In some cases, automatic detection will be needed, for example, when it is difficult to detect PCB manually, or when the test speed is greatly reduced due to the technical level of operators, the automatic method should be considered.

Automatic detection can eliminate human error, reduce the possibility of short circuit at several test points and speed up the test operation. However, we should be aware that automatic detection may have some limitations, which vary according to the design of the supplier, including:

Area of UUT

Number of synchronous detectors

How close are the two test sites?

Test the positioning accuracy of the probe

Can the system detect UUT on both sides?

How fast does the probe move to the next test point?

What is the actual spacing required by the probe system? Generally speaking, it is larger than the off-line functional test system.

Automatic inspection usually does not use the needle bed fixture to touch other test points, which is generally slower than the production line, so it may take two steps: if the detector is only used for diagnosis, the traditional function test system can be considered on the production line, and the detector can be placed next to the production line as a diagnosis system; If the purpose of the detector is UUT calibration, then the only real solution is to use multiple systems, which is much faster than manual operation.

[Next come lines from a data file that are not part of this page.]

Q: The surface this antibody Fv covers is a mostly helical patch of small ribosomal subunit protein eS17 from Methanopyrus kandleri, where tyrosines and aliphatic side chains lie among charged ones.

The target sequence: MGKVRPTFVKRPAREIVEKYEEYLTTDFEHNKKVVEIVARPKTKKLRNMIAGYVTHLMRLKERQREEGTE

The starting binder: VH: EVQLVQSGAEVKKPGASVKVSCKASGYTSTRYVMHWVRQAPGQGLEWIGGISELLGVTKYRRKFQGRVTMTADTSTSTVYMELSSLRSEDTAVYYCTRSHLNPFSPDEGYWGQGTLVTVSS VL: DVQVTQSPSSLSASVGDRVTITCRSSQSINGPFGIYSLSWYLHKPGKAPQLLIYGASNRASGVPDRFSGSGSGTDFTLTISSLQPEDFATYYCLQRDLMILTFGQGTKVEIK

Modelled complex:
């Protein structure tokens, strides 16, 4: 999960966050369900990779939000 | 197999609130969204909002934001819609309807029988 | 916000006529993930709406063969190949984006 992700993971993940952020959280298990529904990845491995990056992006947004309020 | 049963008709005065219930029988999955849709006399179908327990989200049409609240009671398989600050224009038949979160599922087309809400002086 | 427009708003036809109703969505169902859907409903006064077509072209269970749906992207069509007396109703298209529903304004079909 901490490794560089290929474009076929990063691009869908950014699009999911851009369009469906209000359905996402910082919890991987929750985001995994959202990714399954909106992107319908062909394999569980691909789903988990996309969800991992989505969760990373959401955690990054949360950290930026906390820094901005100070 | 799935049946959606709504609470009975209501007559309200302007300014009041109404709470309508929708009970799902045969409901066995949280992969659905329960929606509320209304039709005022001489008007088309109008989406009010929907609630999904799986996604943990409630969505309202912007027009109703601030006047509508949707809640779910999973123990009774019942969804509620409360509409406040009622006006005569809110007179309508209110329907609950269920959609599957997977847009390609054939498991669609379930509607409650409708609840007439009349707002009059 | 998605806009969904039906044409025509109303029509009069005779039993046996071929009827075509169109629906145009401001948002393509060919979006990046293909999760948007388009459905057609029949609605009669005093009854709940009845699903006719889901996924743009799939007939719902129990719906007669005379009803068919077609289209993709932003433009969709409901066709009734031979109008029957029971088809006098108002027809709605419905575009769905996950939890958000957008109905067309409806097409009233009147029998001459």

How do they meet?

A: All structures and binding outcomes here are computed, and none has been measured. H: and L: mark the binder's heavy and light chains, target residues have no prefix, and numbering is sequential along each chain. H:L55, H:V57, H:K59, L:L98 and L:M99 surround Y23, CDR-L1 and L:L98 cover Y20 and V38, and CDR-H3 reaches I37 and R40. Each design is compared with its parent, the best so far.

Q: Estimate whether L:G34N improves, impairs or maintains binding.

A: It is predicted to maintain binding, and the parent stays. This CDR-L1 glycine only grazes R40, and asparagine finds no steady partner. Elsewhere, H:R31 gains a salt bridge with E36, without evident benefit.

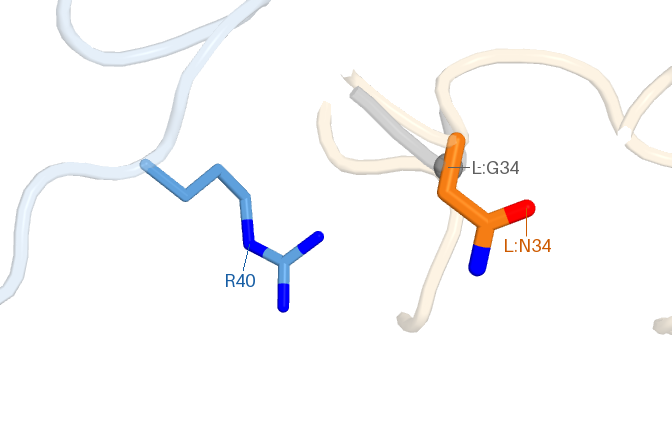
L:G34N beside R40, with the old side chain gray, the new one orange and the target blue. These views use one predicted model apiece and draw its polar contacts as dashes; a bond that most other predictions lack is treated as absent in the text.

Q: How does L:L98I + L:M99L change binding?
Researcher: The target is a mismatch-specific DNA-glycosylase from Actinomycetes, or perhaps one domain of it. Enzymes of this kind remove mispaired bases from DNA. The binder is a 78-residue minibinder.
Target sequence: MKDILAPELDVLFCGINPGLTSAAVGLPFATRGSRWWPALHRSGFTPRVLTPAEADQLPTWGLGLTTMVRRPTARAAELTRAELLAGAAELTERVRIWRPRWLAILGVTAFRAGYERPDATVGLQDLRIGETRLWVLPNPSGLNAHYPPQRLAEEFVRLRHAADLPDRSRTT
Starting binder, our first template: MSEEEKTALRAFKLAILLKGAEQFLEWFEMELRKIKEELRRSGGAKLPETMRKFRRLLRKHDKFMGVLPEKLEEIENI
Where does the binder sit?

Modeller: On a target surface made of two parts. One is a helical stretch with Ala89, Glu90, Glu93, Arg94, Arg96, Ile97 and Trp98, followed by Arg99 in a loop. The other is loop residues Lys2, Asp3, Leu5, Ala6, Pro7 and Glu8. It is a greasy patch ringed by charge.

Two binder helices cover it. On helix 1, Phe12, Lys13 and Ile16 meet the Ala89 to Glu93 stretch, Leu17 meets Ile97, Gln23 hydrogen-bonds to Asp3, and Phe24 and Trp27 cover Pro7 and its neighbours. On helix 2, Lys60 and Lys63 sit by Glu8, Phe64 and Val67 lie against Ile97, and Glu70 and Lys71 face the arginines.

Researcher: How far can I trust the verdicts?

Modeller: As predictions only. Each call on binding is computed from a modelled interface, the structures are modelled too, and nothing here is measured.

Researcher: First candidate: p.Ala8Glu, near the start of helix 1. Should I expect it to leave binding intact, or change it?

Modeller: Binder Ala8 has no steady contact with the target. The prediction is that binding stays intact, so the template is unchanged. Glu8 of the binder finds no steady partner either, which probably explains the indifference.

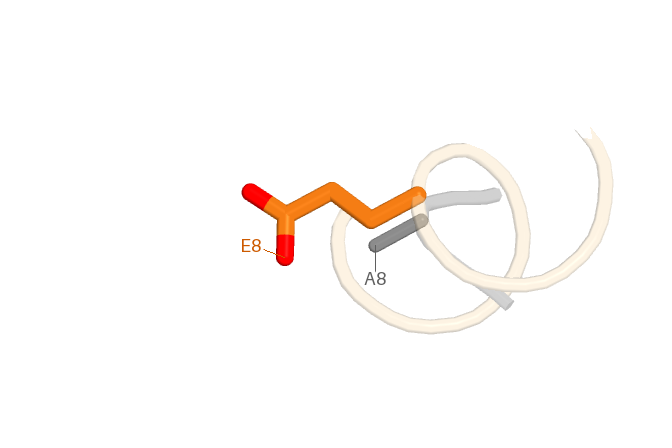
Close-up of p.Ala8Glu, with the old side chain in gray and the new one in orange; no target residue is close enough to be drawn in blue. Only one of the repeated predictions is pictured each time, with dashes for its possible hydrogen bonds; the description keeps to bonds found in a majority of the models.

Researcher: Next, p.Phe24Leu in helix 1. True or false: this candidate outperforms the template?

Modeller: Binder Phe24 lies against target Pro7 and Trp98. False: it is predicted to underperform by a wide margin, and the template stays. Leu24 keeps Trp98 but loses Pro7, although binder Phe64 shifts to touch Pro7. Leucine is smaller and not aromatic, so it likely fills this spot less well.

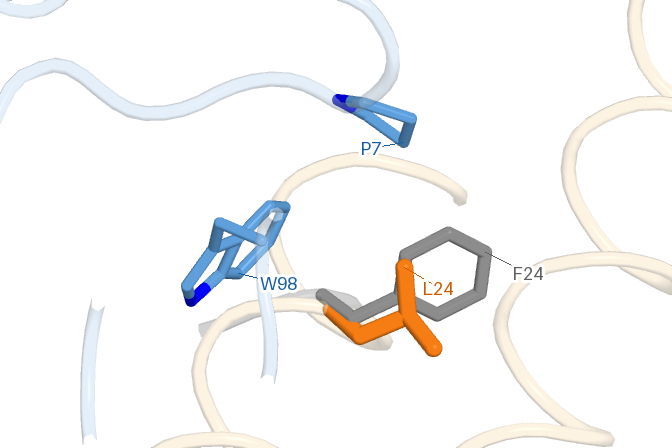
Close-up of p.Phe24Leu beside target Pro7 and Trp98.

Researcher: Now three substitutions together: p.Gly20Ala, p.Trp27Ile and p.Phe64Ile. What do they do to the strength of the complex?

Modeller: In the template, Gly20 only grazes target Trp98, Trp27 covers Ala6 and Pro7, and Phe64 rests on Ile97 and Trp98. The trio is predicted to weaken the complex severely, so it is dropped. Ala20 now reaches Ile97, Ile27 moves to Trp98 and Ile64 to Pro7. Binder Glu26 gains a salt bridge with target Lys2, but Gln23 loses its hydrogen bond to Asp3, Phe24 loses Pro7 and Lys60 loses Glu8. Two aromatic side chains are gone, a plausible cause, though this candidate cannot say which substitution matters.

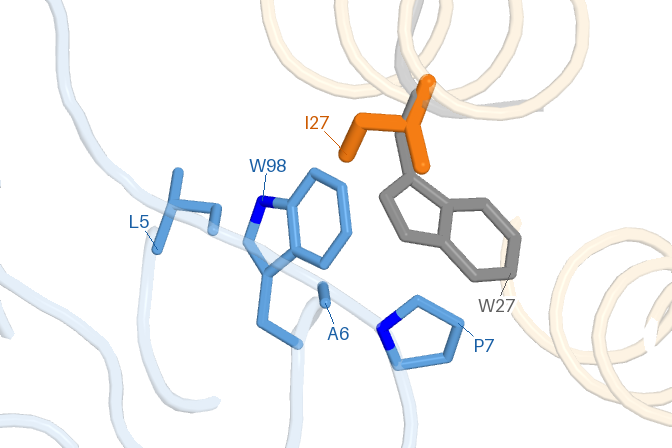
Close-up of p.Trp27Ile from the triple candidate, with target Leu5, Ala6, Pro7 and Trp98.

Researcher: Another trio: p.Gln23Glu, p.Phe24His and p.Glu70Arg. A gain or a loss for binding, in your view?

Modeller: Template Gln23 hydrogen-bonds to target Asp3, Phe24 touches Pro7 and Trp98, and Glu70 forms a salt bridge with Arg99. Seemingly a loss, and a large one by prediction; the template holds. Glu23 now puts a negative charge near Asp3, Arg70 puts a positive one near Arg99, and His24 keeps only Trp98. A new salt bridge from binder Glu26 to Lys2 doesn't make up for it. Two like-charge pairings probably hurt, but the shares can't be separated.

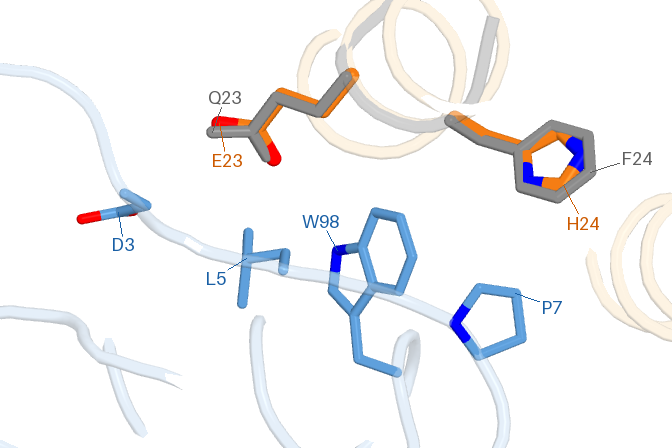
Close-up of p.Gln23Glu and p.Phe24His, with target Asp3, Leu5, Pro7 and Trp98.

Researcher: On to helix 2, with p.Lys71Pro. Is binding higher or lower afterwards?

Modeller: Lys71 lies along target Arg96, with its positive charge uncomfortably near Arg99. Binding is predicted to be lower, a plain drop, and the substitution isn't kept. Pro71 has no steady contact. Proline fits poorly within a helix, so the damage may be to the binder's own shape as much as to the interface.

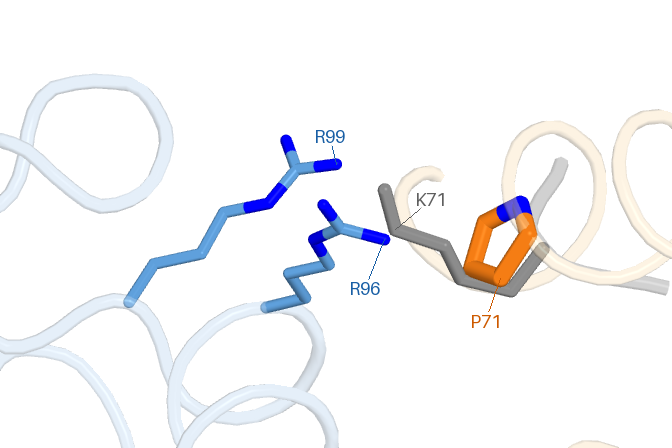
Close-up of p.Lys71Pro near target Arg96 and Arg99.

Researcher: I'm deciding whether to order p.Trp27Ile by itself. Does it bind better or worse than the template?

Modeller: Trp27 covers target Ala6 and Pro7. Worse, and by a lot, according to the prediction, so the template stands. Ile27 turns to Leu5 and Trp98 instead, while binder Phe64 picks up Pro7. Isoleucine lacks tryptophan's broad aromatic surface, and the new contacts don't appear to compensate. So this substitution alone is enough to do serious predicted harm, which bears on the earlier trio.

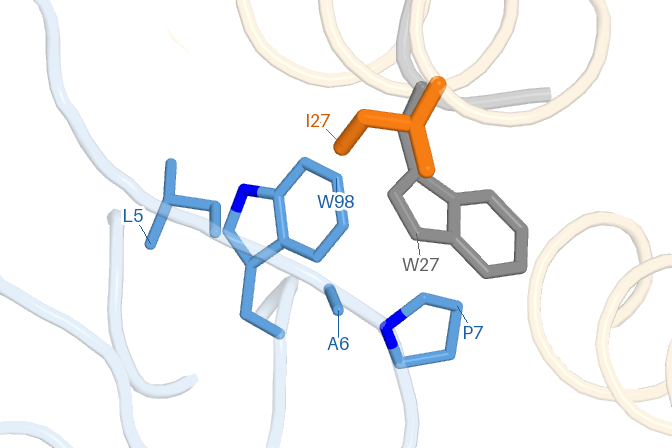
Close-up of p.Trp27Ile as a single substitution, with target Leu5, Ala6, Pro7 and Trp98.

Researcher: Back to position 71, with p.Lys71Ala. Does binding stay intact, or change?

How to integrate into the production line is also a key issue that must be studied. Is there room on the production line? Can the system be connected to the conveyor belt? Fortunately, many new detection systems are compatible with the SMEMA standard, so they can work in an online environment.

Boundary scanning

This technology should be discussed as early as the product design stage because it requires special components to perform this task. In UUT with digital circuit as the main body, devices supporting IEEE 1 194 (Boundary Scan) can be purchased, so that most diagnosis problems can be solved with little or no detection. Boundary scan will reduce the overall function of UUT, because it will increase the area of each compatible device (4 ~ 5 pins and some wires per chip), so the principle of choosing this technology is to improve the diagnosis result at cost. It should be remembered that boundary scan can be used to program flash memory and PLD devices on UUT, which further increases the reason for choosing this test method.

How to deal with a limited design?

If the UUT design has been completed and finalized, the options at this time are limited. Of course, you can also ask for changes in the next revision or new product, but process improvement always takes some time, and you still have to deal with the current situation.